By Rachael Myers Lowe
(December 20, 2004) - Timing is critical. That"s the conclusion of researchers investigating cancer therapies that combine radiation with drugs that limit a tumor"s ability to grow new blood vessels.
Despite promising tests in laboratory animals, anti-angiogenesis drugs have shown mixed results in slowing tumor growth in humans. It"s been necessary to combine such agents with either chemotherapy or radiation to get good anti-tumor results. Dr. Rakesh K. Jain, from the Steele Laboratory for Tumor Biology at Massachusetts General Hospital in Boston, and colleagues, sought to better understand why this is. They have published their findings in the December 20 issue of Cancer Cell.
Tumors need new blood vessels to grow. But while the process of blood vessel growth in normal tissue is orderly, in tumors, it is chaotic and uneven, and the resulting web of new blood vessels has areas of weakness. The delivery of oxygen and nutrients to the tumor is uneven. In the same way, delivery of chemotherapy drugs or cell-damaging radiation induced free-radicals to the tumor is uneven too.
Anti-angiogenic drugs tend to weed out a tumor"s poorly performing blood vessels and, for a short time anyway, direct resources to shoring up growth of stronger blood vessels. After the drug is administered there"s a period of time when a tumor enjoys an improved quality of mature blood vessels better able to deliver oxygen, nutrients, and, paradoxically, anti-tumor therapies to the tumor. This period of time is called the "normalization window."
The window, according to Jain, is not open long. About 8 days after the anti-angiogenic treatment is started, the tumor establishes workarounds to counteract the drugs effects and new blood vessel growth picks up again.

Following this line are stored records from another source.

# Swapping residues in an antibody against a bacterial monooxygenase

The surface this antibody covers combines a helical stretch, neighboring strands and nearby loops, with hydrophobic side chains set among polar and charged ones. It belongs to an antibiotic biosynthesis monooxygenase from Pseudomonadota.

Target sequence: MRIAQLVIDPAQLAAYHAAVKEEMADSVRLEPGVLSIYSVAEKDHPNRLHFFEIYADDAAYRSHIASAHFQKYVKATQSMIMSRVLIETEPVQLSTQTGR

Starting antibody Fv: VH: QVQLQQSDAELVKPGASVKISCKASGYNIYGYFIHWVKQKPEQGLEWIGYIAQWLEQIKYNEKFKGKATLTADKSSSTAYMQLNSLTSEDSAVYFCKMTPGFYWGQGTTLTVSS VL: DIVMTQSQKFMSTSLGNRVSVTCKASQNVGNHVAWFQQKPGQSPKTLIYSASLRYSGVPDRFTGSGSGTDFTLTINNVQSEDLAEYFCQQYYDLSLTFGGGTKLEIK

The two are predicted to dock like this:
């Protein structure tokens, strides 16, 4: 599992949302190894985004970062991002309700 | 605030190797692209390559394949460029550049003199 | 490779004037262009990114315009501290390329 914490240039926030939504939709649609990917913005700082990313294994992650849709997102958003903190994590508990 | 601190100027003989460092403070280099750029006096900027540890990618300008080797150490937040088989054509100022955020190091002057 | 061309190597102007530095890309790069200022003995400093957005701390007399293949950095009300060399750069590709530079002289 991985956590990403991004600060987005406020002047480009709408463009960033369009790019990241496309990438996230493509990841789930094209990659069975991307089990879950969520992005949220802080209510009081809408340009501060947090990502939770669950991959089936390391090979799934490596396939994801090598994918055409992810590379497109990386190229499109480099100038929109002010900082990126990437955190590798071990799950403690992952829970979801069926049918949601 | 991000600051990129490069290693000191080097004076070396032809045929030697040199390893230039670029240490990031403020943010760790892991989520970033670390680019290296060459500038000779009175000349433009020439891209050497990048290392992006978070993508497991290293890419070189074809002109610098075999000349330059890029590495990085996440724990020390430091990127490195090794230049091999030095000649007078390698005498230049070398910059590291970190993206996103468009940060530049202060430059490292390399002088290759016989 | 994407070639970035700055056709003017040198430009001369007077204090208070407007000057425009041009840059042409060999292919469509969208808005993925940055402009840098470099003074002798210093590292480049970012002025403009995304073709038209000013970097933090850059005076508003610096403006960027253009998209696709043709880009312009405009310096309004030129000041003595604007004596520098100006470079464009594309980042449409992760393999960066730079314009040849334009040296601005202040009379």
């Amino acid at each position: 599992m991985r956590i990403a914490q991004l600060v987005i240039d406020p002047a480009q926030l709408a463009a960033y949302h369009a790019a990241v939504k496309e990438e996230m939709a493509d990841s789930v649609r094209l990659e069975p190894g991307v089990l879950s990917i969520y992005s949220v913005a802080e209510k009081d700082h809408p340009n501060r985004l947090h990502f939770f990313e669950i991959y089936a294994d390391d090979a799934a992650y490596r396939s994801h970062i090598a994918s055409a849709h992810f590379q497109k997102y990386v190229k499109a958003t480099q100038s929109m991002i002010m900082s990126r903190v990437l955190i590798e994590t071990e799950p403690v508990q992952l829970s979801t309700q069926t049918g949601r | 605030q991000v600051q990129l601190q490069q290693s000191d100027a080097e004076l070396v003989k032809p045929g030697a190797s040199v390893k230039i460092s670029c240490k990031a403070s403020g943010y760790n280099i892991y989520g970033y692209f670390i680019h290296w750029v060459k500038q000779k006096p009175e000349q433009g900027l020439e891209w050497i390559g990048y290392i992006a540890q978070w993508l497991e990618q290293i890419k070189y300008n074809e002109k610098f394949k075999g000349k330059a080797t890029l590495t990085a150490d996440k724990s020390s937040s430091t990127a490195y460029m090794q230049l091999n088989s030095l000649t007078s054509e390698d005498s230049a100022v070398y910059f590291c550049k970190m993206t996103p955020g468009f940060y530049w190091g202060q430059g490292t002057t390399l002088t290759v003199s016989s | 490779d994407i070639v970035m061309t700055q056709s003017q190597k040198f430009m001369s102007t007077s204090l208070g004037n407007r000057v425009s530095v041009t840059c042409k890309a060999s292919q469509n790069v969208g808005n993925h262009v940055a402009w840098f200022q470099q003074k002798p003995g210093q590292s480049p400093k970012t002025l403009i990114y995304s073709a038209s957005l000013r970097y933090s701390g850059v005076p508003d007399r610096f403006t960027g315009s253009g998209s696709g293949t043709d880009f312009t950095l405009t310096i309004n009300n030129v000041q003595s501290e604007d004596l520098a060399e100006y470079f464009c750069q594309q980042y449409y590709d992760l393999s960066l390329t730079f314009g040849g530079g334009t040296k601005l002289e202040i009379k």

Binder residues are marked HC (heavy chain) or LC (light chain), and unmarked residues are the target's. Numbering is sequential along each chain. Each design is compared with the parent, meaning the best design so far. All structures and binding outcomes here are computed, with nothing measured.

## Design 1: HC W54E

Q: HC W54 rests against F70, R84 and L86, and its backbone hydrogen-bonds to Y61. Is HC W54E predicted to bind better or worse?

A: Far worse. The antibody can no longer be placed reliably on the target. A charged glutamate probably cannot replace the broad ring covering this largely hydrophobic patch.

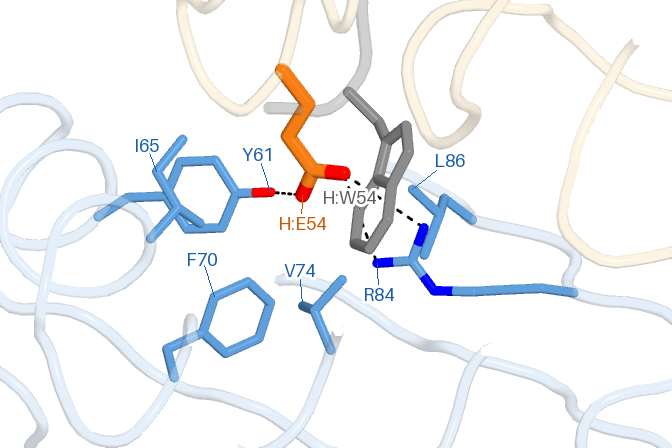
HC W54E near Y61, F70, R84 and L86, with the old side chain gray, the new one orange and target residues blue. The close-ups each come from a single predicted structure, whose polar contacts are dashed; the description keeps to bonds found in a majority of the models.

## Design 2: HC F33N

This window of normalization is the window of opportunity for attacking a tumor most effectively with radiation, Jain believes even though his work dealt exclusively with radiation ant-cancer therapy, the principal should hold true for chemotherapy too.
Studying the process in mice, Jain and colleagues found that when radiotherapy was administered four days after the beginning of anti-angiogenic treatment, tumor growth was slowed considerably.

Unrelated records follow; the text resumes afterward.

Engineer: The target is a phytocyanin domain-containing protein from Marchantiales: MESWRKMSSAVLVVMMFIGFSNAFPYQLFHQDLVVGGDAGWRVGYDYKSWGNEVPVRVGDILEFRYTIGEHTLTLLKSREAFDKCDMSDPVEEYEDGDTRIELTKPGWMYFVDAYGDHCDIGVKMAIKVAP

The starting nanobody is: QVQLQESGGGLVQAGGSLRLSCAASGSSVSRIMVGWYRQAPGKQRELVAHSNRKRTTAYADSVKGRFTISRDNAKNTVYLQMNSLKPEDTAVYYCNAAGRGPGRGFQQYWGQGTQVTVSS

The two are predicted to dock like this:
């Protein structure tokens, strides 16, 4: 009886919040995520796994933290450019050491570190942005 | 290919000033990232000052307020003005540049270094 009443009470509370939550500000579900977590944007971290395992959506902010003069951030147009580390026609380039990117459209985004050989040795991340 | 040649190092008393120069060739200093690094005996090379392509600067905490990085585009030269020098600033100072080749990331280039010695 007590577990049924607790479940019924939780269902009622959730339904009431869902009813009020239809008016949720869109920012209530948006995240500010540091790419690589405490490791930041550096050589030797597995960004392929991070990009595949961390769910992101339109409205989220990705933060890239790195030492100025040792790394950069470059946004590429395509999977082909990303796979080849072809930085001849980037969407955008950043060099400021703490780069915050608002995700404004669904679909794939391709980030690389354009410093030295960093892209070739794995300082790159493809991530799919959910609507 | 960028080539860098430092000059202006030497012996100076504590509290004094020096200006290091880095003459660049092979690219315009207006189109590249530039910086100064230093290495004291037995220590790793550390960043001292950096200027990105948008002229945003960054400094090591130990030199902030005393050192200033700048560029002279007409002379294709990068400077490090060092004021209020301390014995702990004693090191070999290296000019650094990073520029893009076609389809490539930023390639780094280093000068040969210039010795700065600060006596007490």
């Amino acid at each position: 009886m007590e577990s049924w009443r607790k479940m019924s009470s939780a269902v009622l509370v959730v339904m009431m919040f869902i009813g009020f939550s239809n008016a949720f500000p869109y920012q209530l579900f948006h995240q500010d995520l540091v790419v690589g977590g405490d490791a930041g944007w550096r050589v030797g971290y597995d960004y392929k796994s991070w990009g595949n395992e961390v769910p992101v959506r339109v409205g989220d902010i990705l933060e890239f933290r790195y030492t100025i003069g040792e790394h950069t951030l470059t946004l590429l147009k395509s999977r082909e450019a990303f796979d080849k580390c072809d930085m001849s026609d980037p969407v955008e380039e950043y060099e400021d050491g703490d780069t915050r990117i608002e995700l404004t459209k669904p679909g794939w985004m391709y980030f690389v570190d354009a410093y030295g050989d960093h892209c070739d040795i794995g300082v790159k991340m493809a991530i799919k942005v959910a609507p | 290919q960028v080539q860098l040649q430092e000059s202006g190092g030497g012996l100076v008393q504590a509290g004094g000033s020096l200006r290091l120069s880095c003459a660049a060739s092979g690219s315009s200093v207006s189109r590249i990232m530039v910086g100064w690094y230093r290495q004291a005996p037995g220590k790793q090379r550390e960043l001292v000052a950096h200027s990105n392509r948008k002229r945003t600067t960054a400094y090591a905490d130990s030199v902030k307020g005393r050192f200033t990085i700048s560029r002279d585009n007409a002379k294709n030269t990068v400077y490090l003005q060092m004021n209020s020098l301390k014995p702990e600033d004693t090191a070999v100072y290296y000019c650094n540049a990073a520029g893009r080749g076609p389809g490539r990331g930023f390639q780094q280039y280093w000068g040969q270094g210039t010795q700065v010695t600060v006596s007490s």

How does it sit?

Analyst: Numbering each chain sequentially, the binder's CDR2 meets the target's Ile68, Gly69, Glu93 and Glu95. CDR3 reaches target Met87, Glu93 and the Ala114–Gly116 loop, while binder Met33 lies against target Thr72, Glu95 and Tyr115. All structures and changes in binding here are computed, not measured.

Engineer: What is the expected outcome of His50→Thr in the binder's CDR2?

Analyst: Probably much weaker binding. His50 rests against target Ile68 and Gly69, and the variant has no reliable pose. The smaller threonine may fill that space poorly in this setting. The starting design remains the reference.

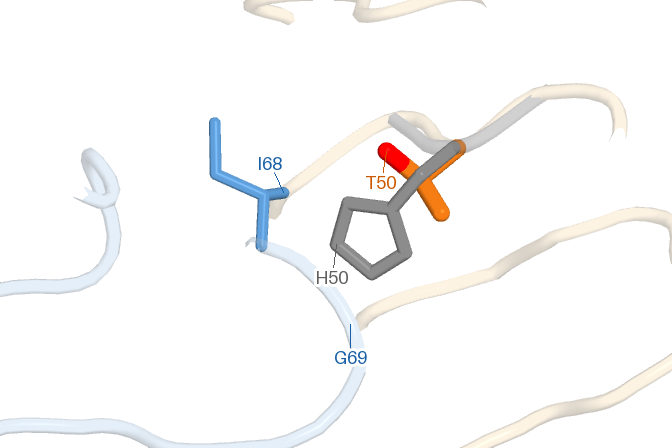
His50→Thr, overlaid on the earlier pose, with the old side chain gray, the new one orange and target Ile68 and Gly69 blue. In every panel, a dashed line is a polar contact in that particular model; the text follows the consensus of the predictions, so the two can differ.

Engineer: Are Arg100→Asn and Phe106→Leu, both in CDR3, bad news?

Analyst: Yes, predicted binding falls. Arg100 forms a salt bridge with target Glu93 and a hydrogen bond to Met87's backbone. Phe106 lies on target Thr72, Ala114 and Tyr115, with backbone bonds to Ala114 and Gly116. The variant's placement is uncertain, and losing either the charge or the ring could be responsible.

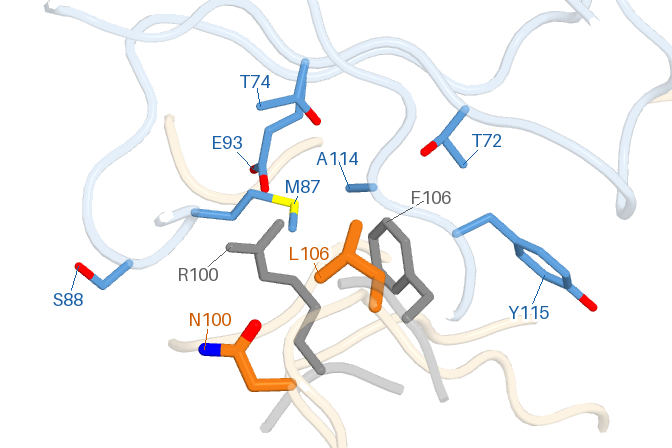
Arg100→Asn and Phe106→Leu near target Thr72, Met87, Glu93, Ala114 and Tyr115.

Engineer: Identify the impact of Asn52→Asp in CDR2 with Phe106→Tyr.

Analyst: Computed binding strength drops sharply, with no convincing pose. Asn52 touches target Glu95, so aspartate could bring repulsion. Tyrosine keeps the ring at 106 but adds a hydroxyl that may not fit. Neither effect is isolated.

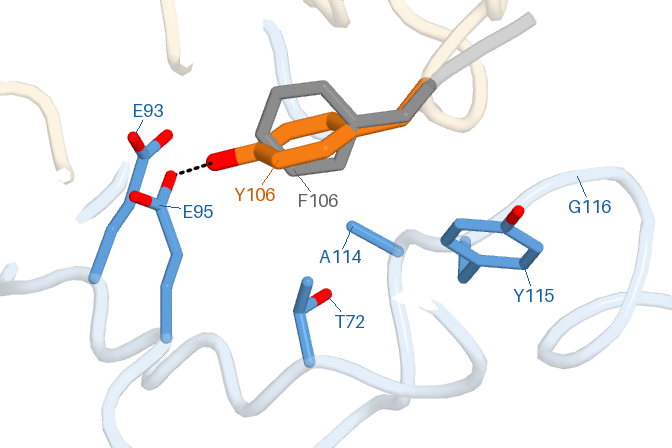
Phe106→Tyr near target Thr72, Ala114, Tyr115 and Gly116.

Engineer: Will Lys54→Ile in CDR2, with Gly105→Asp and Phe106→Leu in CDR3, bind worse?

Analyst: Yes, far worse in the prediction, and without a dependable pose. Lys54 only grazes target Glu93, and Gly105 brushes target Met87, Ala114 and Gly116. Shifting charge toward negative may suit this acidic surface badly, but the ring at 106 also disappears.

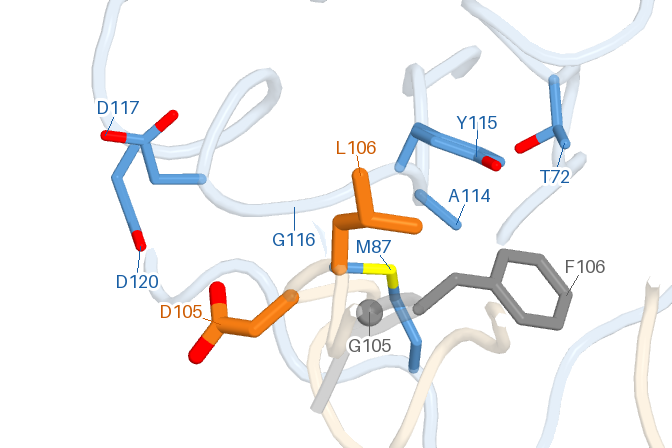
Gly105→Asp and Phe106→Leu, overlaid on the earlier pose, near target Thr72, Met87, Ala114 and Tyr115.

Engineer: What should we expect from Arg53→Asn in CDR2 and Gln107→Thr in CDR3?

What we discovered in this paper is that this duration is not infinite, its finite, Jain told cancerpage.com It starts on day two after treatment with anti-angiogenic therapy begins and it goes back after about day eight so you have about five to six days.
Jain says his groups work suggests patients could benefit from a regimen that included pre-treatment with anti-angiogenic therapy two days before radiotherapy. But he cautions, clinical trials must be conducted to test the theory before hed recommend this treatment for patients.
Jain says he expects to begin a trial in humans the second half of 2005.